Auch bei der Ankunft beim Stall ist etwas Geduld gefragt. „Einige der Kinder haben ein Nähe- und Distanzproblem. Sie rennen auf alles zu, ohne zu merken, ob das gerade passt“, sagt Bück. Am Stromzaun muss jeder warten, bevor Äpfel und Gras in die Ziegenmäuler wandern können. Die Förderschüler – sie haben meist Lernstörungen oder Entwicklungsverzögerungen – sollen im Umgang mit den Tieren lernen, Regeln einzuhalten. Auch solche, welche die Ziegen aufstellen: Wer zu stürmisch auf sie zurennt, darf sie nicht striegeln. Hinterherzurennen ist zwecklos. „Die Tiere bringen die Kinder dazu, Ruhe zu finden. Das ist für viele hier sonst ziemlich schwierig“, erklärt Gabriele Bück.

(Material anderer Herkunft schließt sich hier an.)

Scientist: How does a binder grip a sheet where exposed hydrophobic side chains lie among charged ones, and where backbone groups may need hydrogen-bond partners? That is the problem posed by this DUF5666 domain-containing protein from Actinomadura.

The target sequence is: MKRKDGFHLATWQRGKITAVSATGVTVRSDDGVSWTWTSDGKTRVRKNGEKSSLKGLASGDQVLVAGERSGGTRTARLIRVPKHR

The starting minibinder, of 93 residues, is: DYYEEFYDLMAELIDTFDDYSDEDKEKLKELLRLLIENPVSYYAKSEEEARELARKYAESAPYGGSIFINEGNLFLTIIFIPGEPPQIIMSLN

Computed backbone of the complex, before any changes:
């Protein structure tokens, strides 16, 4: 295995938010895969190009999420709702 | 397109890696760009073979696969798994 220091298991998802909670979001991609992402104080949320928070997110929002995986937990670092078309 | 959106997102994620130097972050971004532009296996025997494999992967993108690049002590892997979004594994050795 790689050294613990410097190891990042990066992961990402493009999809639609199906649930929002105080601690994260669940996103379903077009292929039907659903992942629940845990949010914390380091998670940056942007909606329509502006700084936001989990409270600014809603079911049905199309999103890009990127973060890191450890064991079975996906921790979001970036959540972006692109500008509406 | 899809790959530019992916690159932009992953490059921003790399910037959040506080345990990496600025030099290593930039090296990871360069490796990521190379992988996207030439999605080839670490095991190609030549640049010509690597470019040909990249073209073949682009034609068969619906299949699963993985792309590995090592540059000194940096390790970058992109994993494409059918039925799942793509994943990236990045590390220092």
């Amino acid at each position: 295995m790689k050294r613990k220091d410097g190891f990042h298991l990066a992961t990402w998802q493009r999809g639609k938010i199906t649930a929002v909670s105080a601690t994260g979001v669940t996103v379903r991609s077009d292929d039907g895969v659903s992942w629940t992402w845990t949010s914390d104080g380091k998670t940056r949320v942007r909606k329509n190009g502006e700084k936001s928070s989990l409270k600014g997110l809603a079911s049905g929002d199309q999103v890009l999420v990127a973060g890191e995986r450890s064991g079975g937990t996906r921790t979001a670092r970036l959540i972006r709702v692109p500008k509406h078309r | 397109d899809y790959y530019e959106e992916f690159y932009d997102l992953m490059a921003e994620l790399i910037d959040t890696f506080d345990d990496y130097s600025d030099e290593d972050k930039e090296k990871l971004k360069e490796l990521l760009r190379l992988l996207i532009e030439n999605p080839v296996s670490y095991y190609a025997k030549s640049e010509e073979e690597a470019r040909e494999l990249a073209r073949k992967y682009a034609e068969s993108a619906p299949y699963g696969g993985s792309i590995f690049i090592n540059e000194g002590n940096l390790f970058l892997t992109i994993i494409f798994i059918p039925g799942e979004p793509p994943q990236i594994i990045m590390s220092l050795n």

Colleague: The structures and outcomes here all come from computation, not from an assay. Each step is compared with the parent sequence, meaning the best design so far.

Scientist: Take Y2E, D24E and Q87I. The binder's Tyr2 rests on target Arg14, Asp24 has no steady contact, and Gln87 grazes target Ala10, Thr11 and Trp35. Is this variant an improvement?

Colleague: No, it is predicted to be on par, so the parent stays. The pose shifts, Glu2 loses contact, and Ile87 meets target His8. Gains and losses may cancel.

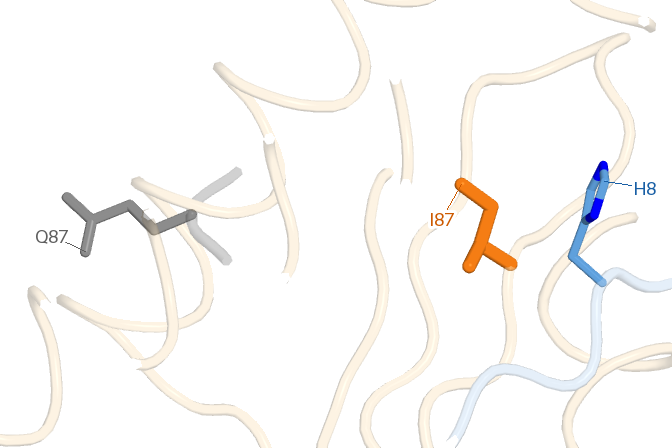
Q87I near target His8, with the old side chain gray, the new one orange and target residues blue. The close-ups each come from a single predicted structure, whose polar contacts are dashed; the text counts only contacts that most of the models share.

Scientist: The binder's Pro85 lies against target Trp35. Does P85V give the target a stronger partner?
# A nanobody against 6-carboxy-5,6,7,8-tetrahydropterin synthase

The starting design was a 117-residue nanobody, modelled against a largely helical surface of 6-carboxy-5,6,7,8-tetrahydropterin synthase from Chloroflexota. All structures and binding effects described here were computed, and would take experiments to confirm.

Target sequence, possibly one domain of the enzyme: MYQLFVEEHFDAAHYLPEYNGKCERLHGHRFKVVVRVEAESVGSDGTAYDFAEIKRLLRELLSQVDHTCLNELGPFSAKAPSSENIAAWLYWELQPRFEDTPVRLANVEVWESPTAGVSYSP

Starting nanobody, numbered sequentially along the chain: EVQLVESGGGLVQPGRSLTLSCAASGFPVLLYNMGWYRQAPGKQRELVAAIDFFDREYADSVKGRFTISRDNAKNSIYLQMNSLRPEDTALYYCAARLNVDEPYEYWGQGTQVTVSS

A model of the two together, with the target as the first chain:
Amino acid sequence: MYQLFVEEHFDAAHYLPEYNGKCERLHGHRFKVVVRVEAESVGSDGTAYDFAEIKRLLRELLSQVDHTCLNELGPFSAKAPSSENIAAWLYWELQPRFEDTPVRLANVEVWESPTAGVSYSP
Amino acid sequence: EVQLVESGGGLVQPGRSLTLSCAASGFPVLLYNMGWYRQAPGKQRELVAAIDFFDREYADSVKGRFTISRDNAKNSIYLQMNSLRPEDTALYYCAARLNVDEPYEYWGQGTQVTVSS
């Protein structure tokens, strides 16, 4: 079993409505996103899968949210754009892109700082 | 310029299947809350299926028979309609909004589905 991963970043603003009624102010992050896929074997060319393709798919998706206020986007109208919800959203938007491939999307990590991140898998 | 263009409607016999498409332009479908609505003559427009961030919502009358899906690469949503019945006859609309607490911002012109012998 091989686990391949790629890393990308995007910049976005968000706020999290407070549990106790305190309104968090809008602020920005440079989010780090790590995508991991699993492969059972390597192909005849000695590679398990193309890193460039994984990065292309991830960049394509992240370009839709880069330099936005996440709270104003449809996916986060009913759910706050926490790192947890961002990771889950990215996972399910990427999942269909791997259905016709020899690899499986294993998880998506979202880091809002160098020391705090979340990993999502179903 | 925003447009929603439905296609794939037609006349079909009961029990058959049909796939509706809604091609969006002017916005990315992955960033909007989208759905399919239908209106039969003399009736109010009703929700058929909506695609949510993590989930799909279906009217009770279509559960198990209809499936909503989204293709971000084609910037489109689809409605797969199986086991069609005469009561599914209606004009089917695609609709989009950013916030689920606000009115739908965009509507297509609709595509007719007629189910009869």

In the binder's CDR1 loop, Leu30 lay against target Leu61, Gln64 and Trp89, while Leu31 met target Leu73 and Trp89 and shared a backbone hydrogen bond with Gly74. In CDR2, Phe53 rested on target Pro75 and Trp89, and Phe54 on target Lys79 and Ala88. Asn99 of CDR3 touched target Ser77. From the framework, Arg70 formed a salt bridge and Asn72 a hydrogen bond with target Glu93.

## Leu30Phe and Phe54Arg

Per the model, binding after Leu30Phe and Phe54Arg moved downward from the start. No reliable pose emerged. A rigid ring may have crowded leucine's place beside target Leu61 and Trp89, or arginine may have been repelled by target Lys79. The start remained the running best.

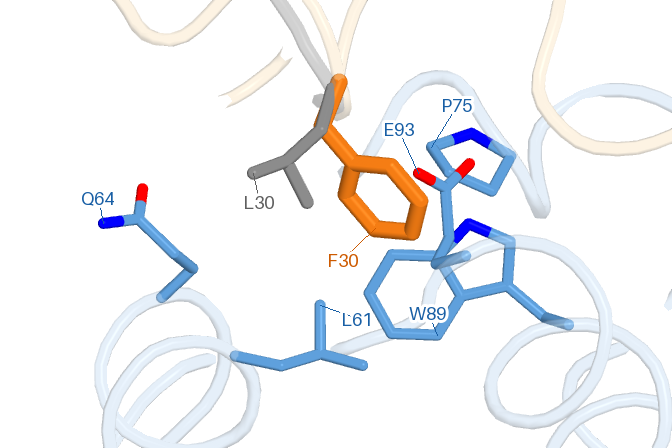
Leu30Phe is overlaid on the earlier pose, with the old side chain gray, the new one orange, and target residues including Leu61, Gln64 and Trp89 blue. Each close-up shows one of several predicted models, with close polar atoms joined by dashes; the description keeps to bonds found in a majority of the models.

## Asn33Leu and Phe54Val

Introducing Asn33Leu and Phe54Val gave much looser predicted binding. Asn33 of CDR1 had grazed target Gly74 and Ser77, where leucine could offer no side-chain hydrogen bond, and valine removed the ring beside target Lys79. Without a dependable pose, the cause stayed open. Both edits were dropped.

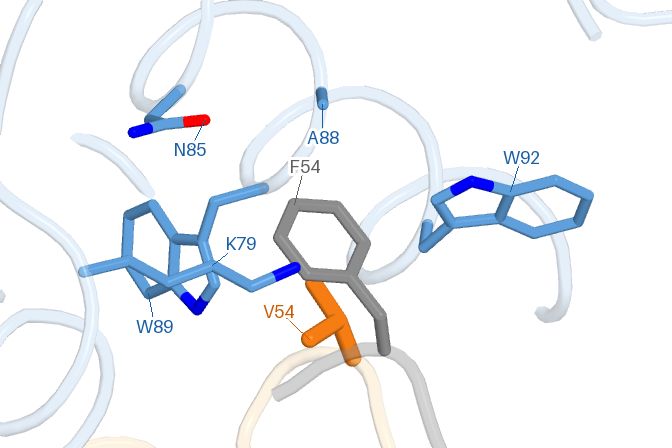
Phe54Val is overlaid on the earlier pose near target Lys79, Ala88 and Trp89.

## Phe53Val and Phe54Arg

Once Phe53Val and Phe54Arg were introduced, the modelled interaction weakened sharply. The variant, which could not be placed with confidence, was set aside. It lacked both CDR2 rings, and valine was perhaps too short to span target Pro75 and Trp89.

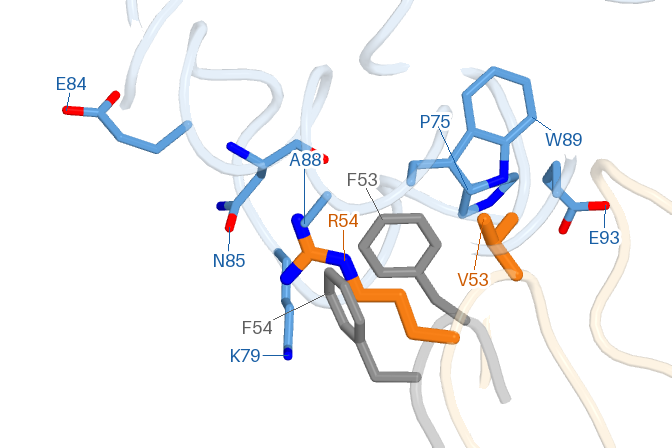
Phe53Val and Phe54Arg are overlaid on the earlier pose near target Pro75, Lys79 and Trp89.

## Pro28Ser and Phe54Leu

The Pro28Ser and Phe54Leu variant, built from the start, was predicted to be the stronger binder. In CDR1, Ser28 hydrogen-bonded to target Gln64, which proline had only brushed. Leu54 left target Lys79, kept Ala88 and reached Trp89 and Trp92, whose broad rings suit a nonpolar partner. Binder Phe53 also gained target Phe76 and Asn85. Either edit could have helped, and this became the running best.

Zu den Aufgaben der Schüler zählt neben dem Füttern auch das Striegeln, das Ausmisten und das Umsetzen des Zauns, wenn die Wiese abgefressen ist. Dabei sollen sie erfahren, was es heißt, Verantwortung für ein anderes Wesen zu übernehmen – eines, das sie nicht wegen eventueller Handicaps beurteilt. „Menschen gehen mit gewissen Erwartungen an die Kinder heran. Tiere dagegen sind einfach so, wie sie eben sind“, meint Bück. „Vielen der Kinder fällt es schwer, sich zu öffnen. Den Tieren gegenüber klappt das oft besser.“

Den Schülern sind die vier Ziegen schon ans Herz gewachsen. „Wir gehen manchmal auch nach dem Unterricht noch hin“, erzählt der neunjährige Philip. Manche Kinder sind da schüchterner – schließlich können die Tiere, besonders die Leitziege Vicky, mit ihren Hörnern durchaus Respekt einflößen. Noch nicht alle Kids trauen sich über den Zaun, um den Ziegen das Fell zu striegeln. Gabriele Bück betont, wer sich nicht traue, könne so lange hinter dem Zaun stehen bleiben, wie er möchte. Ganz nebenbei lernen die Kinder zum Beispiel, wie die Lieblingsspeisen ihrer Schützlinge aussehen und wie sie heißen. „Sauerampfer mögen die Ziegen sehr gerne“, erklärt Bück dem neunjährigen Jannis. „Da hinten hab’ ich welchen gesehen“, meint der und zieht los. Gabriele Bück lächelt. Bald wollen sie und ihre Kolleginnen mit Vicky und Co. auch Spaziergänge unternehmen. Aber dafür müssen sie noch üben – die Kinder wie die Ziegen.